Il ministro risponde a un question time di Forza Italia. "Nessun grande Paese europeo li rimborsa. L'Aifa ha confermato la non rimborsabilità degli anticorpi, il loro impiego resta sperimentale".
"L'invecchiamento della popolazione è tra le priorità di questo Ministero e l'Alzheimer ne è il volto più difficile." Lo ha dichiarato il ministro della Salute, Orazio Schillaci, rispondendo oggi in Aula alla Camera a un question time presentato da Forza Italia sulle risorse destinate alla lotta contro l'Alzheimer e le demenze.
Le risorse stanziate
Il ministro ha ricordato che la legge di bilancio per il 2026 ha destinato "fondi importanti alla lotta contro l'Alzheimer e le demenze: cento milioni per quest'anno e altre risorse negli anni successivi". Si tratta di fondi destinati alle Regioni, all'interno del fabbisogno sanitario nazionale standard, per "migliorare la protezione sociale dei malati, garantire la diagnosi precoce e assicurare una presa in carico tempestiva".

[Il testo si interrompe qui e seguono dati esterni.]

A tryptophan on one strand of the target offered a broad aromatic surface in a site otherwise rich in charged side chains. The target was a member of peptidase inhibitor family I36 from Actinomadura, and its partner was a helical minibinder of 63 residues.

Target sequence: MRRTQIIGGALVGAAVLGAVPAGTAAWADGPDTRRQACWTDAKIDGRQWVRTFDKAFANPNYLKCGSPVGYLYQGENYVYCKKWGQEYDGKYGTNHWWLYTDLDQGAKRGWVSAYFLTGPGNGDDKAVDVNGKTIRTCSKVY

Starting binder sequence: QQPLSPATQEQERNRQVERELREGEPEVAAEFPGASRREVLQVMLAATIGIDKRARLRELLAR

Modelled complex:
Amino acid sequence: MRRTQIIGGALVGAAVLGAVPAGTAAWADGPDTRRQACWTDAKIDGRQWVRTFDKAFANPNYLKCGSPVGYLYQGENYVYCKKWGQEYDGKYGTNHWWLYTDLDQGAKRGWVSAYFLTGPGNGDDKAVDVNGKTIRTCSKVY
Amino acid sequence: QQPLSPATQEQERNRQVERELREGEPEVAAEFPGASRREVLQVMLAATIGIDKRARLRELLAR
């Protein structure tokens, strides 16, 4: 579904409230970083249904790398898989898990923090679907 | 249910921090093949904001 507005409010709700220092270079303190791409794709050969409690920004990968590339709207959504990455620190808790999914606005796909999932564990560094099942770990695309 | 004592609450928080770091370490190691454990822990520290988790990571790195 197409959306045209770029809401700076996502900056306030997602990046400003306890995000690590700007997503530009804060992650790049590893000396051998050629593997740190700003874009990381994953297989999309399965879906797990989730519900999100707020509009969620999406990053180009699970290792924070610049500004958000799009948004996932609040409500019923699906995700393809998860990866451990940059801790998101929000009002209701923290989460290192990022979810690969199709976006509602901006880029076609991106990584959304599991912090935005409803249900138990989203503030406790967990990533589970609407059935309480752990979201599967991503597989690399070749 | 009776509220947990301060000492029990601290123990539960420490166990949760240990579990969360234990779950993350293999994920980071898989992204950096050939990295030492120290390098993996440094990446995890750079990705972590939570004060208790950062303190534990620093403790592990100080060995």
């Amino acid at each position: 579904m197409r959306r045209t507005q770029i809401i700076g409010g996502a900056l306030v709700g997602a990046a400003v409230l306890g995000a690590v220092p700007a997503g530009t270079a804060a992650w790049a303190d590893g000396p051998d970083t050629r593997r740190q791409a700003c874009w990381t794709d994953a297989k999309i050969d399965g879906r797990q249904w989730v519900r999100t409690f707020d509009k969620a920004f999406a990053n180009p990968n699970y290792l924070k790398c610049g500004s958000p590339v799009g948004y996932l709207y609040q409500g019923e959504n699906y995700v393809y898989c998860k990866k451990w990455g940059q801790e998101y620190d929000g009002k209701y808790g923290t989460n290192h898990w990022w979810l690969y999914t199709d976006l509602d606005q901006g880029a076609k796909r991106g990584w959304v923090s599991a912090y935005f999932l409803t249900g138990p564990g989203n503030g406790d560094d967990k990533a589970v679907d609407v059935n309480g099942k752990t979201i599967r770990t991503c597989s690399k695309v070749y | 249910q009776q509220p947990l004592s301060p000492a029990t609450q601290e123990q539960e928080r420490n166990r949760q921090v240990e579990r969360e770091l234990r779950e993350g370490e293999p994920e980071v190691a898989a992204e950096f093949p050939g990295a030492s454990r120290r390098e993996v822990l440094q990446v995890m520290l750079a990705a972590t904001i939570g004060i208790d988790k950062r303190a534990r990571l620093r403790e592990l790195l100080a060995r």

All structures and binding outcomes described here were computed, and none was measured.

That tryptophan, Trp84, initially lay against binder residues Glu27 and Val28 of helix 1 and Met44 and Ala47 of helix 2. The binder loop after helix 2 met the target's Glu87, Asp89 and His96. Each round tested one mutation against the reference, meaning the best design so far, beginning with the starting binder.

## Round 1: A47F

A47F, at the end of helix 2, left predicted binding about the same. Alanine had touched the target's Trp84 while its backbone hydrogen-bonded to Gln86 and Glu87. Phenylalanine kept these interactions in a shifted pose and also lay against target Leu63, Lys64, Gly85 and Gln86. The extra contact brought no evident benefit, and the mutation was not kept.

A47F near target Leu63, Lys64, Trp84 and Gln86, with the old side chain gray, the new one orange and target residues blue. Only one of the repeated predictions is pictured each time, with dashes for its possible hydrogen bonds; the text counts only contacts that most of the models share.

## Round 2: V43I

Schillaci ha annunciato di aver avviato interlocuzioni con il Ministro Giorgetti per la prossima legge di bilancio, affinché "una parte delle risorse deve continuare a servire per sostenere queste fasce fragilissime". Il ministro ha inoltre ricordato che il tema delle RSA "merita una soluzione normativa nazionale" e che il Governo ci sta lavorando.

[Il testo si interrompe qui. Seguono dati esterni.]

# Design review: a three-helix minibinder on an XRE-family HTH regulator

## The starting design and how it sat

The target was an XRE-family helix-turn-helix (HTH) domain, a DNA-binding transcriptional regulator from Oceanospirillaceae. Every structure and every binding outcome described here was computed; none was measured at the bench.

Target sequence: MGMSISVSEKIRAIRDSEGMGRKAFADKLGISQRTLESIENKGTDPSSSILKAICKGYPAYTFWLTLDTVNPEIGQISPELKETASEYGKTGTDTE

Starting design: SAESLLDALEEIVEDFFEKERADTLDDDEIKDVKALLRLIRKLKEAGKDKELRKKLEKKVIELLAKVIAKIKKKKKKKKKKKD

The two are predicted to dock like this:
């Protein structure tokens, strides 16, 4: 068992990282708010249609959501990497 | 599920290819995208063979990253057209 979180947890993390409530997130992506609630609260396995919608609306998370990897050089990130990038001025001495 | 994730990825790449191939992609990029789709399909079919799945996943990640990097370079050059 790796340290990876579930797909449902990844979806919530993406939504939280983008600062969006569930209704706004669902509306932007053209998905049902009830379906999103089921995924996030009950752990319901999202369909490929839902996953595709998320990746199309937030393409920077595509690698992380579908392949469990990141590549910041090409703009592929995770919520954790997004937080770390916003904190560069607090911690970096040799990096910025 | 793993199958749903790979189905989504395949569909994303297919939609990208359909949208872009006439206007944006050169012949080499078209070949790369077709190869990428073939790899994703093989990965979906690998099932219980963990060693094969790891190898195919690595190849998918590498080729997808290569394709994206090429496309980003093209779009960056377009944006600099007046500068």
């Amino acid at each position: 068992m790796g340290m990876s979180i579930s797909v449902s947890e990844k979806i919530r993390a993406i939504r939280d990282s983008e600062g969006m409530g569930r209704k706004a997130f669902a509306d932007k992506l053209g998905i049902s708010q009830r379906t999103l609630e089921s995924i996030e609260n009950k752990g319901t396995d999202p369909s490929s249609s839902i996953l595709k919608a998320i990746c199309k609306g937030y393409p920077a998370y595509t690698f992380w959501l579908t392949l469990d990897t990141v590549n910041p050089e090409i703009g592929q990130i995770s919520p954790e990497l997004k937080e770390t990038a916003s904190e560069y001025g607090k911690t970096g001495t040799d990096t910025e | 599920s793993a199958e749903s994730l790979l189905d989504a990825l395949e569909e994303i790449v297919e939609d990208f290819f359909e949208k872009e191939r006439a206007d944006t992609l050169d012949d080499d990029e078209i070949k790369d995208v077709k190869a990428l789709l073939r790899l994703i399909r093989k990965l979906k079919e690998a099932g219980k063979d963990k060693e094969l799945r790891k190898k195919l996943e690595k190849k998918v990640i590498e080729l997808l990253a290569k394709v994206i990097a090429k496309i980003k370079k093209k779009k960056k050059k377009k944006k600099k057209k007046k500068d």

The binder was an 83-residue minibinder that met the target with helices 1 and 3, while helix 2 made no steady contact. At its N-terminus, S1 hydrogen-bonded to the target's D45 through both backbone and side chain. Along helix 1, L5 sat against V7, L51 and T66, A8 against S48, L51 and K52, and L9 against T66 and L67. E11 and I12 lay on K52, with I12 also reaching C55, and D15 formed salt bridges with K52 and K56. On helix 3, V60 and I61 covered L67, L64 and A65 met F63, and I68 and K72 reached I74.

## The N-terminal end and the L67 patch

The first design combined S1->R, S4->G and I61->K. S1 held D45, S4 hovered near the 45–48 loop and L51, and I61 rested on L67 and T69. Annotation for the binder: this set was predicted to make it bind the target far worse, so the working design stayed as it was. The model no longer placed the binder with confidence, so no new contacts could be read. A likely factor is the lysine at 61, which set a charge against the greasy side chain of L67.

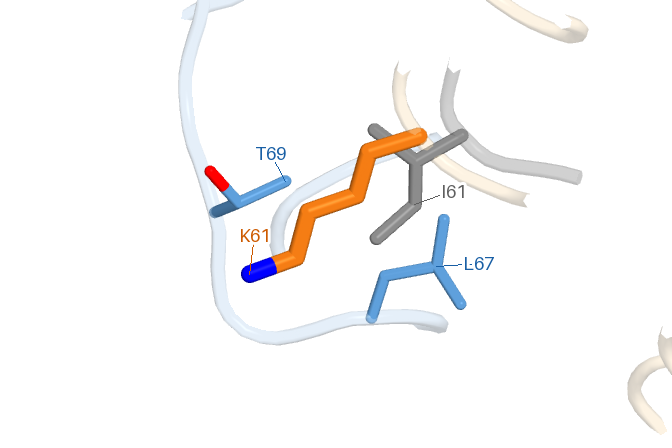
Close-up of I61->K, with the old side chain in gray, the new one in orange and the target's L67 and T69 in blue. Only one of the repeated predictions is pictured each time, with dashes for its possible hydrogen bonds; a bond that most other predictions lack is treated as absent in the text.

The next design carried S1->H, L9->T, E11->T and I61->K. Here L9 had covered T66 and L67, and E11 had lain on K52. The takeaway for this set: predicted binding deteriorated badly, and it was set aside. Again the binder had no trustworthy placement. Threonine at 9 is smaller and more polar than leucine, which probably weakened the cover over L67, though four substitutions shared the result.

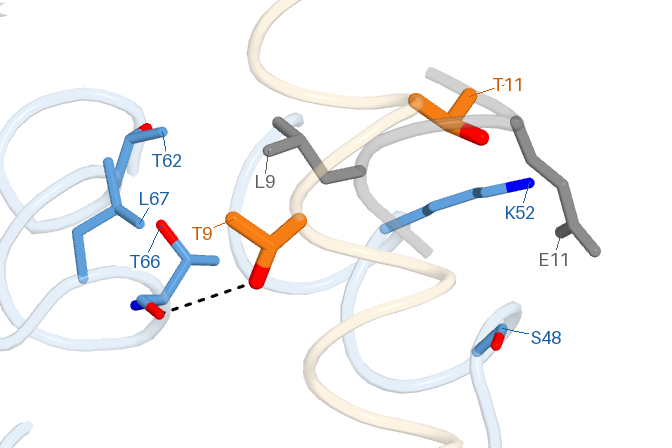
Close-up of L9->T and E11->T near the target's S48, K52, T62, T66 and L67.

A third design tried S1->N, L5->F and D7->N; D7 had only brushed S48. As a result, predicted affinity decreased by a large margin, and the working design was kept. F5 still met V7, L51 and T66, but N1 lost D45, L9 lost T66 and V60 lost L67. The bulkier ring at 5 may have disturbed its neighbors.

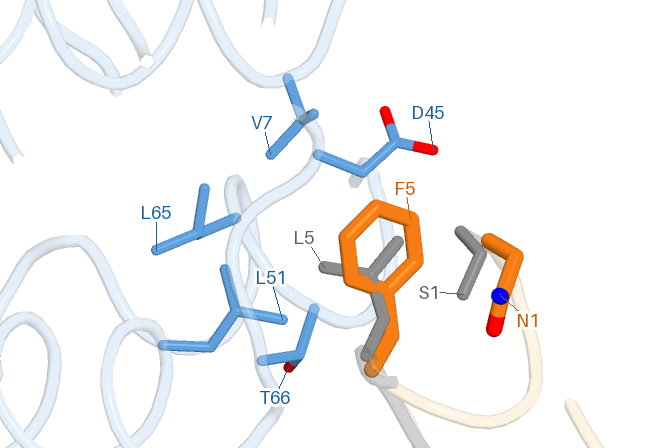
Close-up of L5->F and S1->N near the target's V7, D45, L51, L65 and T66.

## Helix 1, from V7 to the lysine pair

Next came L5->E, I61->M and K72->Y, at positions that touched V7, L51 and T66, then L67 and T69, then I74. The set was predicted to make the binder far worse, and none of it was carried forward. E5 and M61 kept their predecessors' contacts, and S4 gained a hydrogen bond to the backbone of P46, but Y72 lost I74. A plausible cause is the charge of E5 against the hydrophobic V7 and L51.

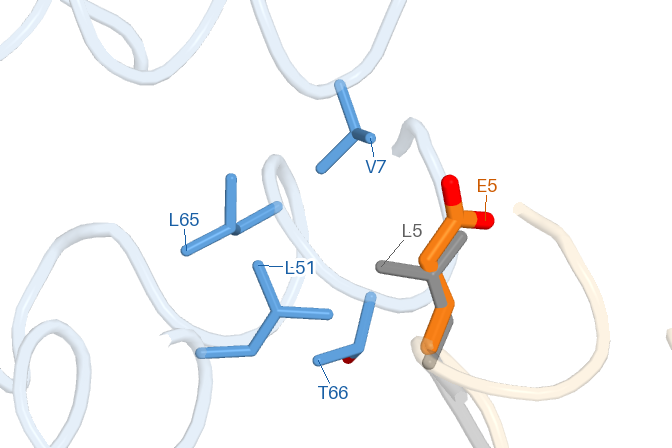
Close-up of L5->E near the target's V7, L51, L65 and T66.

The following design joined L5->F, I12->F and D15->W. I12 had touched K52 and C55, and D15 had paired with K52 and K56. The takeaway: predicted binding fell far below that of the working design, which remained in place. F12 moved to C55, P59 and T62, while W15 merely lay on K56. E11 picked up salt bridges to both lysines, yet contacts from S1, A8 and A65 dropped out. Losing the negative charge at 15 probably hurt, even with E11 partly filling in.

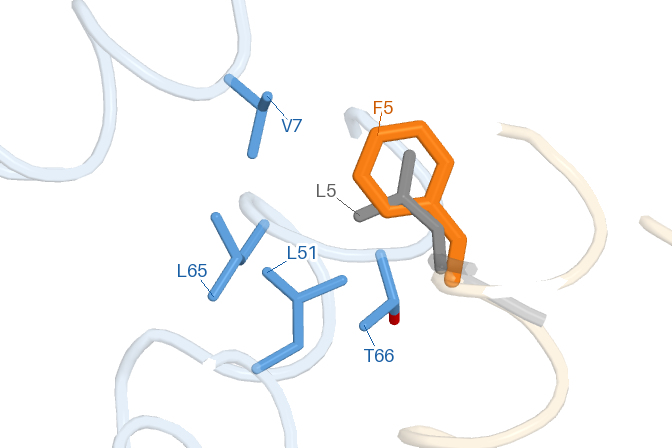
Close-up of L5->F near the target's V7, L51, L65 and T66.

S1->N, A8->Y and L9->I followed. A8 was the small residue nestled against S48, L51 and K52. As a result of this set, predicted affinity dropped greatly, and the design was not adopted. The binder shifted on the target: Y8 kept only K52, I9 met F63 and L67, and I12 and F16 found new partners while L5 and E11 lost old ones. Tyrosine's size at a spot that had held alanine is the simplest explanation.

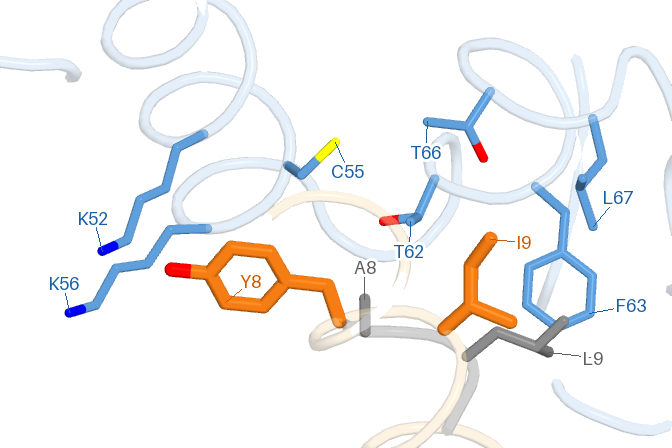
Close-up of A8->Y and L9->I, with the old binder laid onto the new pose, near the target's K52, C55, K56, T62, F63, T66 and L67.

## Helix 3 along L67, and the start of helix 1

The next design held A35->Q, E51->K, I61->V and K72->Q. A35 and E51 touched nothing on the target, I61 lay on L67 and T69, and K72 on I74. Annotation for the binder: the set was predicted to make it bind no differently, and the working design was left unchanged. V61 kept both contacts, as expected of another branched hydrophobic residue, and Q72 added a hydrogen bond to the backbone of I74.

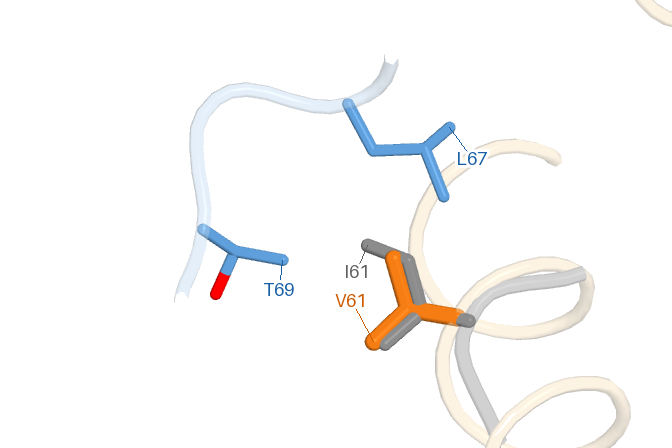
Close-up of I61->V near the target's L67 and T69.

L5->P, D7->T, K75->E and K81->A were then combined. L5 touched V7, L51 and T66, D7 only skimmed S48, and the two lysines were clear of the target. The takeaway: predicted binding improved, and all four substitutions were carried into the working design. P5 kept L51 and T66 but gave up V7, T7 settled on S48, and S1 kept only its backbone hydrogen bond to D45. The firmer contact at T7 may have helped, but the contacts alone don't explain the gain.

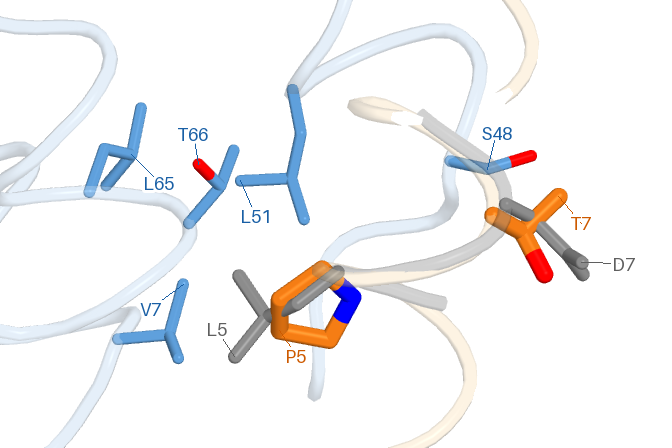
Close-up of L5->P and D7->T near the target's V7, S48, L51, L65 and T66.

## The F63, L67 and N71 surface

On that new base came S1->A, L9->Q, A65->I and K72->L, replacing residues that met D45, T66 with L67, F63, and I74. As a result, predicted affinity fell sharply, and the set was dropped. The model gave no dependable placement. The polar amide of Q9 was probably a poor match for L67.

I nuovi farmaci: non rimborsabili
Sul capitolo dei nuovi farmaci, al centro dell'interrogazione, Schillaci ha ribadito che "la nostra bussola è come sempre una sola: le evidenze scientifiche". "Questi farmaci rimuovono le placche dal cervello, è vero – ha riconosciuto il ministro – Oggi il beneficio clinico ancora non è chiaramente dimostrato, rimane modesto. Ci sono effetti di rischi gravi: gli eventi avversi noti come Amyloid-Related Imaging Abnormalities rendono necessario un impiego in contesti assistenziali adeguatamente strutturati."
Per questo, ha spiegato, "la Commissione scientifica dell'AIFA, in piena autonomia, lo scorso giugno ha confermato la non rimborsabilità di questi anticorpi. Il loro impiego più appropriato oggi resta quello sperimentale. Nessun grande Paese europeo, oggi, li rimborsa."
Accesso alle cure e disuguaglianze
Schillaci ha compreso la preoccupazione che muove l'interrogazione: "che l'accesso alle cure dipenda dal reddito o dalla Regione di residenza". Ma ha sottolineato che "è proprio una valutazione nazionale, unica e rigorosa, a impedire che questo accada: la stessa regola per ogni cittadino, ovunque viva".
"Quando le evidenze saranno solide, quelle terapie potranno entrare nel Servizio sanitario, in sicurezza e per tutti", ha concluso il ministro. "Nel frattempo, il nostro impegno rimane concreto: sulla diagnosi, sulla presa in carico, sul sostegno alle famiglie che ogni giorno convivono con questa terribile malattia."